02 Mutual Gains for All Three Parties

So, what role does JD play in this collaboration?

According to the joint announcement, JD serves as the exclusive sales channel. As stated by CATL's Times Electric Service, the vehicle will be exclusively sold during the Double 11 shopping festival through the newly launched "CATL Chocolate JD Self-Operated Flagship Store" on JD.com.

Of course, this is not JD's first venture into online car sales. In 2021, JD collaborated with Seres (formerly Tianji Automobile) to launch the "JD Selected Vehicle" Seres ME5, experimenting with an online crowdfunding sales model. However, due to issues with Seres Automobile, this model nearly collapsed.

Nevertheless, besides the product itself, JD has introduced a new "one-stop solution" consumption model this time. Customers can not only choose the standard vehicle model but also flexibly select various packages covering custom car wraps, vehicle accessories, maintenance services, and more. This provides full-cycle coverage from purchasing to using the vehicle, facilitating easy adoption of electric mobility.

This indicates that while selling vehicles, JD aims to "bundle" its custom car wraps, vehicle accessories, and maintenance services, marking its latest exploration in the direct-to-consumer automotive business.

As early as 2021, JD established its Automotive Business Division, integrating aftermarket automotive resources to further expand its presence in the automotive sector. Numerous JD Auto stores are available in the market, primarily offering aftermarket services such as repairs and vehicle maintenance.

Moreover, according to the collaboration plans, Times Electric Service will jointly establish inspection and battery swap "integrated stations" with JD Auto and launch battery subscription services through flagship stores on JD.com.
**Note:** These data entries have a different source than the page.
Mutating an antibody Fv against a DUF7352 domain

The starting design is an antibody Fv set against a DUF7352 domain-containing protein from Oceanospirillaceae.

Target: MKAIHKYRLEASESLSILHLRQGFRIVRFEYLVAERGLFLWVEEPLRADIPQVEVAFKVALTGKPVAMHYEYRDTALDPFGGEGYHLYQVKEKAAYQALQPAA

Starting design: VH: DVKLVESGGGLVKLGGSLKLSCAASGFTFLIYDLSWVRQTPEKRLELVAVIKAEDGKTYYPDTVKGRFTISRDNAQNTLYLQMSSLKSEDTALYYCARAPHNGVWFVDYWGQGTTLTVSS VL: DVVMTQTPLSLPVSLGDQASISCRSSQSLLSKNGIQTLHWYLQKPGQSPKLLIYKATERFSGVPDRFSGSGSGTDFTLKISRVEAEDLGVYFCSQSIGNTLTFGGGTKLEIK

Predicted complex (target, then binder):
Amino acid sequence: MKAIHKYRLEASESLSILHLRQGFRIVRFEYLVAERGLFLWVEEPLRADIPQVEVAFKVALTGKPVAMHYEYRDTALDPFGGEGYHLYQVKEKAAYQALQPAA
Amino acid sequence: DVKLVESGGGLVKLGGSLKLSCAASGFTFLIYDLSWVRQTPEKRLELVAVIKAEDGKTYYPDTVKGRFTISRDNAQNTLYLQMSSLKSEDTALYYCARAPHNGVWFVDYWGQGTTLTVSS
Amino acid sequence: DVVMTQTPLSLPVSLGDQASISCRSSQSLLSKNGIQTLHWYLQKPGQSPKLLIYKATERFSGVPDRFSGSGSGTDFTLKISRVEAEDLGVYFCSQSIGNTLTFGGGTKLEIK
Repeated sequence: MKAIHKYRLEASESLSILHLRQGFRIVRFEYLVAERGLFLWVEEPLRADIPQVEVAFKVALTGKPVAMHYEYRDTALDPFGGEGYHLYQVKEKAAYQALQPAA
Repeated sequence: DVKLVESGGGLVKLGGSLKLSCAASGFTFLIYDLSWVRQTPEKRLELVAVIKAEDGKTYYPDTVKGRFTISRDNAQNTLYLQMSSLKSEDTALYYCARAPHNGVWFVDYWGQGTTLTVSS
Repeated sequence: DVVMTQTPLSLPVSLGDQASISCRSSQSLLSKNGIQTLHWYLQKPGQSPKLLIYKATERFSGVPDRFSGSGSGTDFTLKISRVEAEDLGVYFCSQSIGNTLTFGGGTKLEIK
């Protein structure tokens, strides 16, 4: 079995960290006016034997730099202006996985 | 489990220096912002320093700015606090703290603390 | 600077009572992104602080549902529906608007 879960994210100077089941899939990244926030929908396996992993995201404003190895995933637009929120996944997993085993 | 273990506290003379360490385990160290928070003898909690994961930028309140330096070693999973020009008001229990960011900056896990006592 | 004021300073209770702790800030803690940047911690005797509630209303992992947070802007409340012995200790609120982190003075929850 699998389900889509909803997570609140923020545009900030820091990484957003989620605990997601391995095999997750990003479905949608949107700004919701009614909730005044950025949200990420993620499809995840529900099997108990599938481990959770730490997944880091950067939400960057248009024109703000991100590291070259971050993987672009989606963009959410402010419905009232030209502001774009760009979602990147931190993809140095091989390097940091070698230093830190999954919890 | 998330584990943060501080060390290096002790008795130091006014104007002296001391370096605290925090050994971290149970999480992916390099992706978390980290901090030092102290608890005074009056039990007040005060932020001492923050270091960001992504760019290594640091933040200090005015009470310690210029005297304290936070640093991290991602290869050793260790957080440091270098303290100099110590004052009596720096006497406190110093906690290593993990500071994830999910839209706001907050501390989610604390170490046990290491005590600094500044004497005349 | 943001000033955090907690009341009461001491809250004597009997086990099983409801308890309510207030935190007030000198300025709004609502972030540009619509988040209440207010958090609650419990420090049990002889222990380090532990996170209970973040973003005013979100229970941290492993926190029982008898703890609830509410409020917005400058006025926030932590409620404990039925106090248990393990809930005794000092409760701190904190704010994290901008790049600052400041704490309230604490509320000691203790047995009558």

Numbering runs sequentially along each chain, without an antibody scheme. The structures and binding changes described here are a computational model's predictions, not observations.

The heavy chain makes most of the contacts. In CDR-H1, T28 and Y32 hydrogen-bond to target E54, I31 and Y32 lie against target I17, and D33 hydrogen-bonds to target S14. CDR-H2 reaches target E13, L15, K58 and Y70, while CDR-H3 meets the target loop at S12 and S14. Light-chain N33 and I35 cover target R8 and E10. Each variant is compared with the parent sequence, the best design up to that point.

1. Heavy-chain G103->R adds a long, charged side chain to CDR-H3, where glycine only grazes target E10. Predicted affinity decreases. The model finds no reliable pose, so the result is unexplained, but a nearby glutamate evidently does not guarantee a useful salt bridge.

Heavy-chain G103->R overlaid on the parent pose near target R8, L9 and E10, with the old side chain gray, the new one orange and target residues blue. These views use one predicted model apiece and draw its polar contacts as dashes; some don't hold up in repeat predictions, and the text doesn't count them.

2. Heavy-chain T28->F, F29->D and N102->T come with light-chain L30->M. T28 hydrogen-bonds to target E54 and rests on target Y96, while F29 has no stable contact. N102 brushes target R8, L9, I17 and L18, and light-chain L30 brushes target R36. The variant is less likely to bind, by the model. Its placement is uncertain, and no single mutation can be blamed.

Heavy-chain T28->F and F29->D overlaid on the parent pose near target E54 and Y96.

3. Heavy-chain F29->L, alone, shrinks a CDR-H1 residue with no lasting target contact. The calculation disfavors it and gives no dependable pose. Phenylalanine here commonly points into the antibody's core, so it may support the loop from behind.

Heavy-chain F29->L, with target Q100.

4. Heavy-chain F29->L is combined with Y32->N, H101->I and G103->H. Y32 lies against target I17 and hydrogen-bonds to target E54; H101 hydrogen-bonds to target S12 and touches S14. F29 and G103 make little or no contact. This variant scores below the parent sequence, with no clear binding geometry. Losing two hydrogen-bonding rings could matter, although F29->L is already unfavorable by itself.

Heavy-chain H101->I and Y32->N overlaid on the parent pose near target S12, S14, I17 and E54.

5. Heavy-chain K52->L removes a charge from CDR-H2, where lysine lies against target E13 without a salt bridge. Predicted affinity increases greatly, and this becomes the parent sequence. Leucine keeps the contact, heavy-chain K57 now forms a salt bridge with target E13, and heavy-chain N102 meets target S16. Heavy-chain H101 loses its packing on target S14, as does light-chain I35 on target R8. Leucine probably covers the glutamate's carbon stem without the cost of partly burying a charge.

Evidently, riding the wave of "battery swapping," JD sees new growth potential for its direct-to-consumer automotive business.

For GAC, leveraging JD's online channel advantages enables rapid exploration of new sales methods.

As a traditional automaker, GAC Group heavily relies on offline traditional dealerships. Amidst the trend of major automakers establishing direct-to-consumer stores, GAC Group has adopted a hybrid direct-to-consumer and dealership model. However, due to the overly complex and extensive dealership system, the impact on sales volume has not been particularly significant.

In 2024, GAC Group's cumulative sales reached 2.0031 million units, a year-on-year decrease of 20.04%. Simultaneously, the sales proportion of its self-owned brands was merely 39.41%. Therefore, the urgent task is to increase the sales proportion of self-owned brands.

Launching vehicle sales on JD.com now marks a crucial shift towards e-commerce. The extent to which this boosts sales volume remains to be seen based on subsequent market reactions.